◆ Exercise description:
Once "## Round 1: A" turns up in a line below, reproduce that line and those after it exactly, stopping after the line with "## Round 2: K"; leave pictures out.

Excerpts from a dataset:

╔══

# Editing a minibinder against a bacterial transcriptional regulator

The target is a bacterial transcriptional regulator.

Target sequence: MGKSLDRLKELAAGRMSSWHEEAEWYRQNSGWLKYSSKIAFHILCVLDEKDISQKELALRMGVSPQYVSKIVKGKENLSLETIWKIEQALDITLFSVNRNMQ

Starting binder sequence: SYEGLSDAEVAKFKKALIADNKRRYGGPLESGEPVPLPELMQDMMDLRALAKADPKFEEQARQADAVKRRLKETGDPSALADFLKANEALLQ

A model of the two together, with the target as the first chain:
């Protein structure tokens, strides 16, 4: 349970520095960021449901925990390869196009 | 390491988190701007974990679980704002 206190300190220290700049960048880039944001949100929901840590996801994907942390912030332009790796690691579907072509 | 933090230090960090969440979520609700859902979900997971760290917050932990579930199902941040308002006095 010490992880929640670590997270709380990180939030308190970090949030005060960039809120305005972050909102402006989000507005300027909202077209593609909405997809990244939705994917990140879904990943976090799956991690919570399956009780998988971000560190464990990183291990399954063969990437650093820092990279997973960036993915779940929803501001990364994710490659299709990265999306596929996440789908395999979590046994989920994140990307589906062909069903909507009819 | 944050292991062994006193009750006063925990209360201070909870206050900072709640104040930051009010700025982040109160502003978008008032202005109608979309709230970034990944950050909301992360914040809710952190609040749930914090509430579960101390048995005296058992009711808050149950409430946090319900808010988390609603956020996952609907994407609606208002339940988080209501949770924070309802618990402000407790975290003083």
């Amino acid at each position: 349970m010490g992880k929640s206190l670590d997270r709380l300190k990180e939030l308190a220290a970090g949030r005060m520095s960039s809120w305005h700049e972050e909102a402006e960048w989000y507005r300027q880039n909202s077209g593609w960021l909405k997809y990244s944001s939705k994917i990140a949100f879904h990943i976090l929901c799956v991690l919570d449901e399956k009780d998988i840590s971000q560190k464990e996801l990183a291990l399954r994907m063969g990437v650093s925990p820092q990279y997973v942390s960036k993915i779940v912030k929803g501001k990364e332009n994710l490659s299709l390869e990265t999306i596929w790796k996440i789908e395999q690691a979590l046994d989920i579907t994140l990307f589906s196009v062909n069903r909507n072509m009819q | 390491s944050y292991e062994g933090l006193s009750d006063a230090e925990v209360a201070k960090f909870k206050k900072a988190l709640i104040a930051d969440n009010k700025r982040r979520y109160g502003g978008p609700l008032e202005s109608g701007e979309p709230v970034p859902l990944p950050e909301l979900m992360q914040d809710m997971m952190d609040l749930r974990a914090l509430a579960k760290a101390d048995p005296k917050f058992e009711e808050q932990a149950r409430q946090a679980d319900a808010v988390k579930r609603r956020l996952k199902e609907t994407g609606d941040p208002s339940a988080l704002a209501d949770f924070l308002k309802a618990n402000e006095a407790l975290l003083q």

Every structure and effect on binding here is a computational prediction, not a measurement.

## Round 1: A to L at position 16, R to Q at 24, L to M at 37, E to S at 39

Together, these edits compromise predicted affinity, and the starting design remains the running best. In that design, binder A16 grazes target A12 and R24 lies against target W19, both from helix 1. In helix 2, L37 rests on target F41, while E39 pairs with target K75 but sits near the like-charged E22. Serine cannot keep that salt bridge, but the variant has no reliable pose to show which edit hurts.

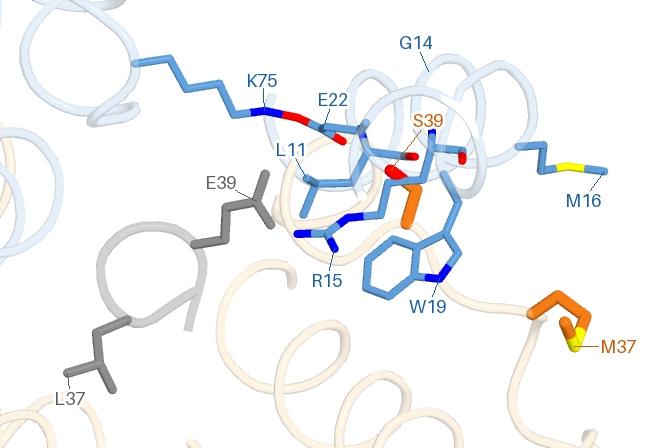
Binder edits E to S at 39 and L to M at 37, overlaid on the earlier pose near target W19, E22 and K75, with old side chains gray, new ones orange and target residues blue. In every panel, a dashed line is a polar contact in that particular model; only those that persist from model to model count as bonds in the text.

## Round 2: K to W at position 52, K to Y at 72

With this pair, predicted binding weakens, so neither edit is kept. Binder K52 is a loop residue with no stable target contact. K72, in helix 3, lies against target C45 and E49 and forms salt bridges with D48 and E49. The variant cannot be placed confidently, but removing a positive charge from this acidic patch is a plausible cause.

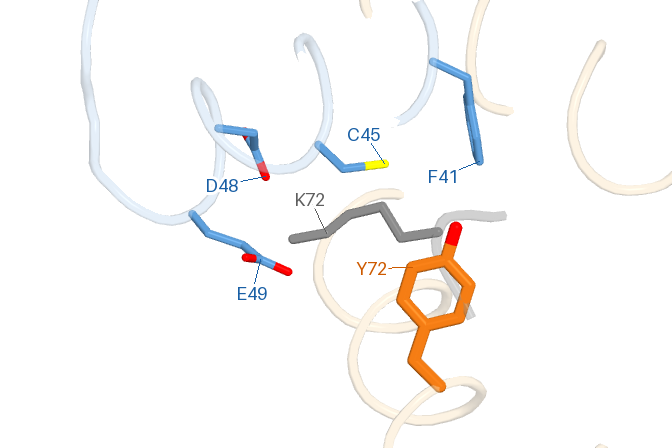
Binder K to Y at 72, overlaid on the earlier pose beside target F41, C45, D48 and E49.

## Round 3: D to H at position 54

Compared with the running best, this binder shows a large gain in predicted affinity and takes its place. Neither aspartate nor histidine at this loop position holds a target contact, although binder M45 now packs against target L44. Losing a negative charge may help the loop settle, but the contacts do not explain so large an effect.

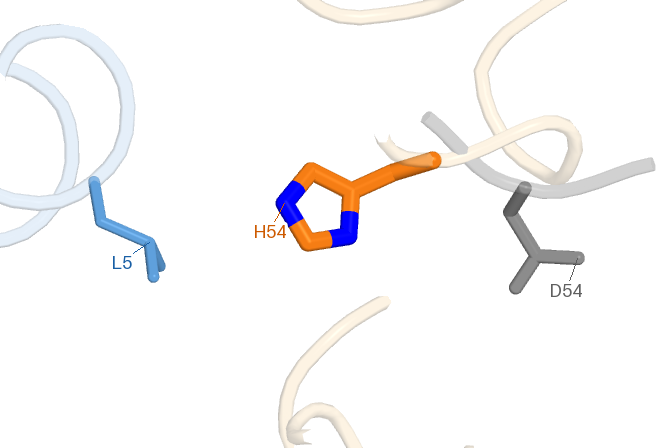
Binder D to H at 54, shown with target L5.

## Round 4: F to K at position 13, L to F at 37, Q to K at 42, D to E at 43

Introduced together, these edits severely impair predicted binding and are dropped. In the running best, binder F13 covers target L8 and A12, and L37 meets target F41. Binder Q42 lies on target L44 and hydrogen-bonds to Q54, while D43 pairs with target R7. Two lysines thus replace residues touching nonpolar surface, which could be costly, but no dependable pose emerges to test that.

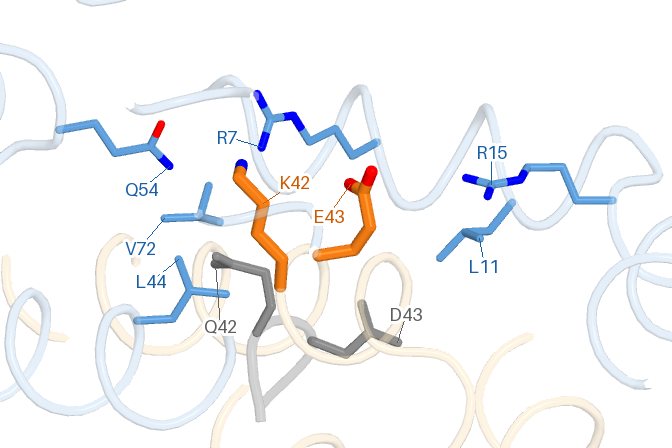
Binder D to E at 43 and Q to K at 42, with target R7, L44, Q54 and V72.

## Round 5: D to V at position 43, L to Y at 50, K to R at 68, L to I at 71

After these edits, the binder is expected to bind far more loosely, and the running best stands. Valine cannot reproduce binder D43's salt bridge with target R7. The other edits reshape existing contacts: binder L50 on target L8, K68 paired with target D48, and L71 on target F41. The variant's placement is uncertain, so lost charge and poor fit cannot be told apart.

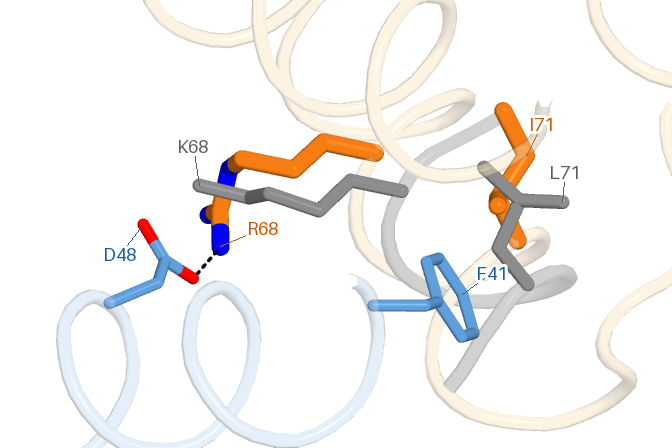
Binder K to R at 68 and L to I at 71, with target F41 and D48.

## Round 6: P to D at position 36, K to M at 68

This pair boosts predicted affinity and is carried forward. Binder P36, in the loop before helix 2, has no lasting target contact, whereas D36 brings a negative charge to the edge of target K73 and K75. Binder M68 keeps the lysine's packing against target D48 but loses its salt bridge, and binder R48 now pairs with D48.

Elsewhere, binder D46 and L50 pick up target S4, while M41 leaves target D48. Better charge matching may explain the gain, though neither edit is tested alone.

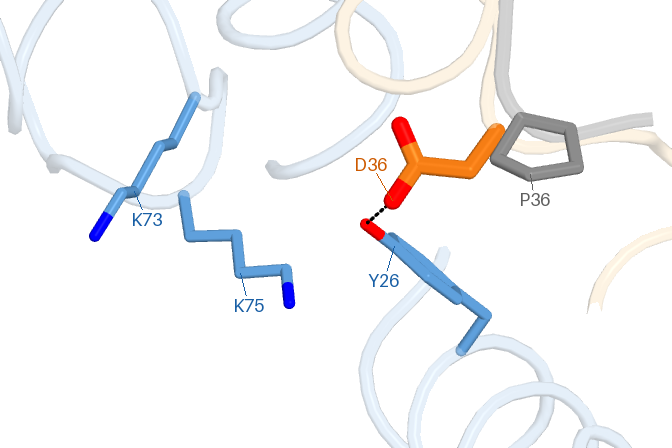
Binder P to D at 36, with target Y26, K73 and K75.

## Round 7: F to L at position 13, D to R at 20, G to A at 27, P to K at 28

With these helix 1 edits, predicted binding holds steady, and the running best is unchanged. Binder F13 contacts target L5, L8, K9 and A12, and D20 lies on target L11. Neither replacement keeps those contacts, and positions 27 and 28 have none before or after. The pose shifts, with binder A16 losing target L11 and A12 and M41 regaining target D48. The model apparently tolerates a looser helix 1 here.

╚══

◆ Exercise solution:
## Round 1: A to L at position 16, R to Q at 24, L to M at 37, E to S at 39

Together, these edits compromise predicted affinity, and the starting design remains the running best. In that design, binder A16 grazes target A12 and R24 lies against target W19, both from helix 1. In helix 2, L37 rests on target F41, while E39 pairs with target K75 but sits near the like-charged E22. Serine cannot keep that salt bridge, but the variant has no reliable pose to show which edit hurts.

Binder edits E to S at 39 and L to M at 37, overlaid on the earlier pose near target W19, E22 and K75, with old side chains gray, new ones orange and target residues blue. In every panel, a dashed line is a polar contact in that particular model; only those that persist from model to model count as bonds in the text.

## Round 2: K to W at position 52, K to Y at 72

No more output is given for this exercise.